Fitzpatrick retained his place in the side at the start of the 1969–70 season, but an injury gained against Tottenham on 22 November 1969 ruled him out for the next four months. He recovered to play in the last seven matches of the season, and after the departure of Brennan to become player–manager at Waterford United, he missed only seven league matches in 1970–71. He made only one appearance in 1971–72, after a recurrence of the knee cartilage problem he had experienced two years earlier, which subsequently required four operations to correct. Although he was able to return for the start of the 1972–73 season, he lasted just six matches in the first team and another two in the reserves before retiring on medical advice, bringing to an end a career in which he made nearly 150 appearances, and scored 10 goals.

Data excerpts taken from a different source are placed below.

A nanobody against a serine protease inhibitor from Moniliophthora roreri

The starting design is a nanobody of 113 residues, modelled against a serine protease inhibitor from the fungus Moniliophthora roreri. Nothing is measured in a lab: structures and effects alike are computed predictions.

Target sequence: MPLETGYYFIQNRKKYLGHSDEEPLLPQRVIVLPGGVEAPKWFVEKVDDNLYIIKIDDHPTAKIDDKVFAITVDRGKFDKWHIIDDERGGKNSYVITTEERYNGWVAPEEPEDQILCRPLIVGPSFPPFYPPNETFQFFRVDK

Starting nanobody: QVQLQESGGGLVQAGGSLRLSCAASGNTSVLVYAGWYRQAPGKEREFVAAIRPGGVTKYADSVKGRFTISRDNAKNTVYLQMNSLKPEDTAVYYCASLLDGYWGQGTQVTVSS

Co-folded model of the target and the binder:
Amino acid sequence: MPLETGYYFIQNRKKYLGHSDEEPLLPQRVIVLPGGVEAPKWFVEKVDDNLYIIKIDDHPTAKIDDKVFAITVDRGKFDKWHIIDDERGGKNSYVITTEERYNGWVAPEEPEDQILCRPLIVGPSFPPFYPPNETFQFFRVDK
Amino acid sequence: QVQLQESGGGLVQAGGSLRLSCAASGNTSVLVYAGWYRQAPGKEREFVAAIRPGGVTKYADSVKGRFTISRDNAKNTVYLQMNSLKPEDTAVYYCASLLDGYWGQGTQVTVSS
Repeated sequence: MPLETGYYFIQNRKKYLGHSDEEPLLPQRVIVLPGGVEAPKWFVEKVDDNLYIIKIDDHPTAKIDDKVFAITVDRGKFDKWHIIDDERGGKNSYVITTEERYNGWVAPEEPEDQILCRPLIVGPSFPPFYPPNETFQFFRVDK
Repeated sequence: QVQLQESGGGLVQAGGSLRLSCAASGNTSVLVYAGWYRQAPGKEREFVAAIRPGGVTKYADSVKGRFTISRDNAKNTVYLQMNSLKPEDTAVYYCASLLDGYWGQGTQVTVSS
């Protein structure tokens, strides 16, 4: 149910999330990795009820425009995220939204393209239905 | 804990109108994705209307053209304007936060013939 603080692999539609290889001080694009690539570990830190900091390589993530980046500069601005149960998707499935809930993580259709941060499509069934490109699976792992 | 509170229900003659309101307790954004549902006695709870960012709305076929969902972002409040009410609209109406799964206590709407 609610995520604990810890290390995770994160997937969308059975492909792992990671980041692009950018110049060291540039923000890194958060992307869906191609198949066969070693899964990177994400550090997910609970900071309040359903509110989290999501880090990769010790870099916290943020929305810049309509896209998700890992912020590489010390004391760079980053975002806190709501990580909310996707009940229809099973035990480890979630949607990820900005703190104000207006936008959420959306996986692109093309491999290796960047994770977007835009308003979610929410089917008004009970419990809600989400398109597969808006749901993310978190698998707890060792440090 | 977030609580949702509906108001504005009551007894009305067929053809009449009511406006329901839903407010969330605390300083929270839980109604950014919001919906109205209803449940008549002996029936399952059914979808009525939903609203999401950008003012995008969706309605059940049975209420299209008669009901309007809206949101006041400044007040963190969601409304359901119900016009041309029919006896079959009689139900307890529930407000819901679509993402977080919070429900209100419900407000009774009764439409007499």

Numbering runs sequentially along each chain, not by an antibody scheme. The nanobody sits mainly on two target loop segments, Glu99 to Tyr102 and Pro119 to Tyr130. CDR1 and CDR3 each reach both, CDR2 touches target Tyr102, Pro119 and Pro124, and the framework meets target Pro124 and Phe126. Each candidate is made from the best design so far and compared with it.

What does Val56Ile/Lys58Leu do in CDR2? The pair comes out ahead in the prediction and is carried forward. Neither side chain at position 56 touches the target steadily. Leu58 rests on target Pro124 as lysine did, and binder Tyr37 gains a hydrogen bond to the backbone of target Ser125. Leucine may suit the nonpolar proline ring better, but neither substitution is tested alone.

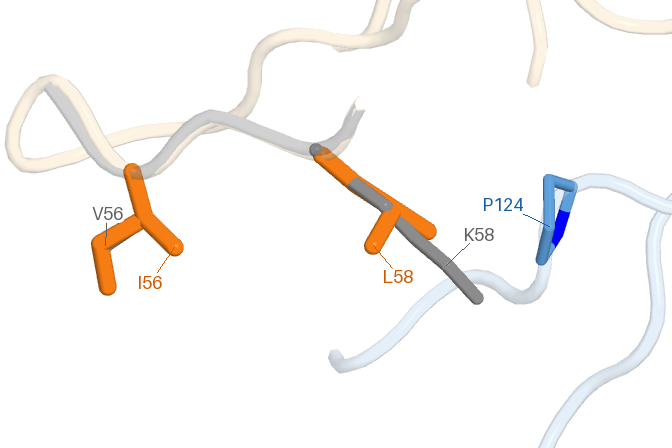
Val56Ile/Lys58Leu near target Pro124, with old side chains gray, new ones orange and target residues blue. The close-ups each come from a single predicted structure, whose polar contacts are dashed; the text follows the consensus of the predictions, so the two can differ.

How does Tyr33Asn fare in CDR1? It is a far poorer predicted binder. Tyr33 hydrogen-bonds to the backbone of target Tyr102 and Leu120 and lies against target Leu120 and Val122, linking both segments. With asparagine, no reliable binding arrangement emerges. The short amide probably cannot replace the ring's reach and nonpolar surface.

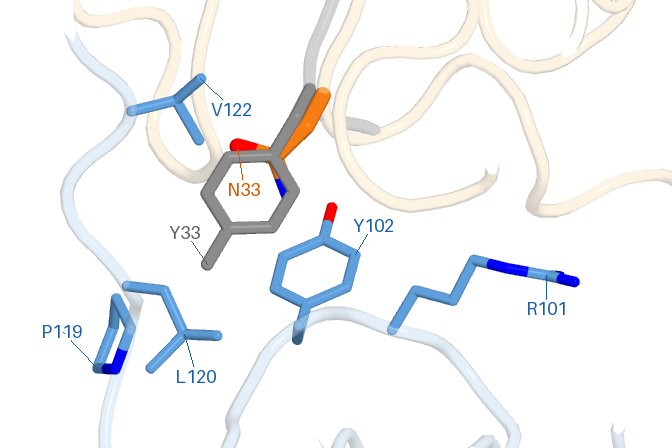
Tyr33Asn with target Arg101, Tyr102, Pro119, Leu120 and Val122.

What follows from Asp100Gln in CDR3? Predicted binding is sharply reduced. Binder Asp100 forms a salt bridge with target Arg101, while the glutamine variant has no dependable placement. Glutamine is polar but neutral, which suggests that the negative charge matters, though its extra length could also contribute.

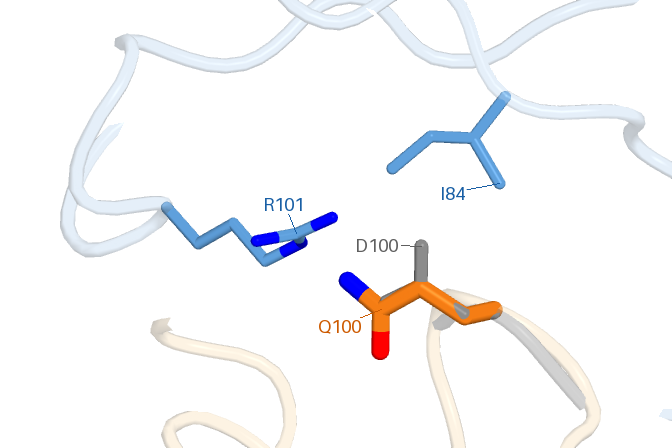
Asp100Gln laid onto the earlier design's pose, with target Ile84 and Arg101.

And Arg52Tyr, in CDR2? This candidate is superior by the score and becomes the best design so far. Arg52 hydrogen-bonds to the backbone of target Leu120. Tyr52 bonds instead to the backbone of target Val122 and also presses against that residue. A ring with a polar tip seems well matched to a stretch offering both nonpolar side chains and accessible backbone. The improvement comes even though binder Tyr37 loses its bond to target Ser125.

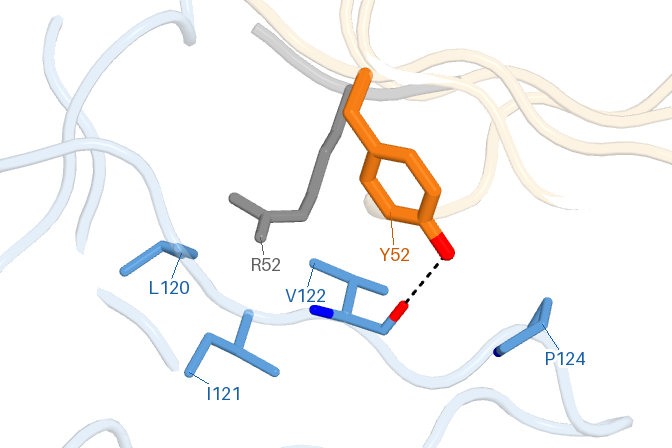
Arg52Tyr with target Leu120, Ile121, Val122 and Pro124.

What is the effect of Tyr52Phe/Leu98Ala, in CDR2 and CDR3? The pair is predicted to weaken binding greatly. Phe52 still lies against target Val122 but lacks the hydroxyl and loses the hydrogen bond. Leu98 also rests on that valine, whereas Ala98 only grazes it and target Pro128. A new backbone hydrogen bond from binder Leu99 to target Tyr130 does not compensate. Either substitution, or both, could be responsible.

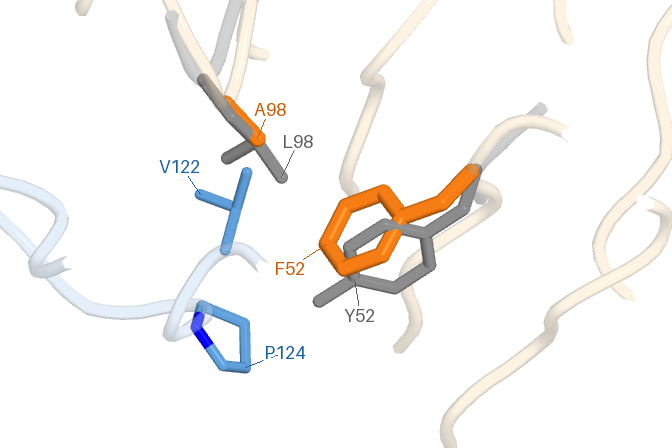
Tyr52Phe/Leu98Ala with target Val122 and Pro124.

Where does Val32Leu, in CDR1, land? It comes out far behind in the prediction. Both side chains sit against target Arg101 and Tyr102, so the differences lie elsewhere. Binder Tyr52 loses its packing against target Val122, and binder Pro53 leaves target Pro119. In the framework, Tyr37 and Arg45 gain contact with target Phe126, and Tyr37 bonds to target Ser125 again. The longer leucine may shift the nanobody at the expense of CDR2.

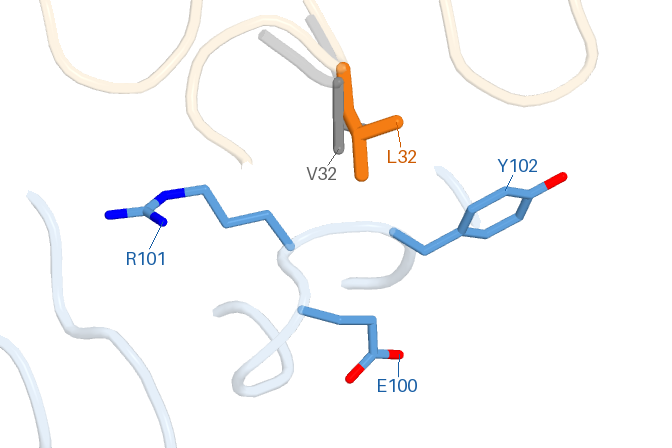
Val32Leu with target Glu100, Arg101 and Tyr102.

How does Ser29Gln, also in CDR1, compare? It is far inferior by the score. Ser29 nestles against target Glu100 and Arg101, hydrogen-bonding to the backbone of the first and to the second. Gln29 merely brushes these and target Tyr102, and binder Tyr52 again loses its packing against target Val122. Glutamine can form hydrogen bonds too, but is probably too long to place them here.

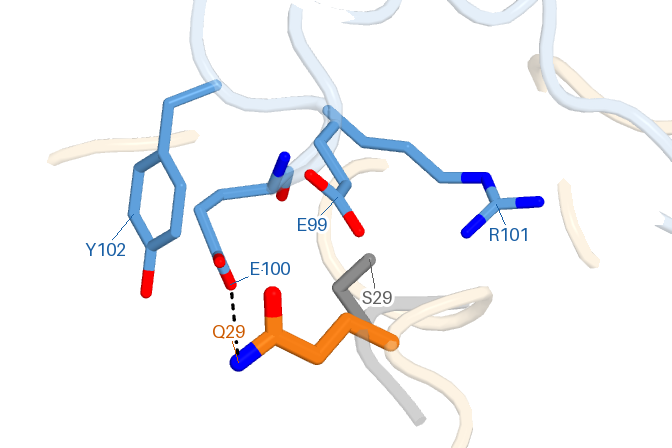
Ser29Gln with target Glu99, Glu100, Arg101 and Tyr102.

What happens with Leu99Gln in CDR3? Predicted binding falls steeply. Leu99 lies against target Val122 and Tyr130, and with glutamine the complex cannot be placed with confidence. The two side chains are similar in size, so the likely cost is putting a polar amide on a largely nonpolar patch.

In recognition of his nine years of service to the club, Manchester United presented Fitzpatrick with a cheque for £20,000, as well as organising a cabaret dinner in his honour, which raised a further £1,000. When John moved back to Aberdeen, he took on Club management roles in the Scottish Highland Football League with Buckie Thistle FC, and subsequently with Huntly FC.

== Statistics ==

Appearances and goals by club, season and competition
Club: Season; League; Cup; League Cup; Europe; Other; Total
Apps: Goals; Apps; Goals; Apps; Goals; Apps; Goals; Apps; Goals; Apps; Goals
Manchester United: 1964–65; 2; 0; 0; 0; —; 0; 0; —; 2; 0
1965–66: 4; 0; 0; 0; 1; 0; 0; 0; 5; 0
1966–67: 3; 0; 0; 0; 0; 0; —; —; 3; 0
1967–68: 17; 0; 2; 0; —; 2; 0; 0; 0; 21; 0
1968–69: 30; 3; 6; 1; 4; 0; 0; 0; 40; 4
1969–70: 20; 3; 1; 0; 5; 0; —; —; 26; 3
1970–71: 35; 2; 2; 0; 6; 1; 43; 3
1971–72: 1; 0; 0; 0; 0; 0; 1; 0
1972–73: 5; 0; 0; 0; 1; 0; 0; 0; 0; 0; 6; 0
Total: 117; 8; 11; 1; 12; 1; 7; 0; 0; 0; 147; 10

==Honours==
Manchester United
- European Cup: 1967–68

== Later life ==
After retiring, he returned to his home town of Aberdeen, where he went into business as a wine importer.

He died in December 2020 at the age of 74.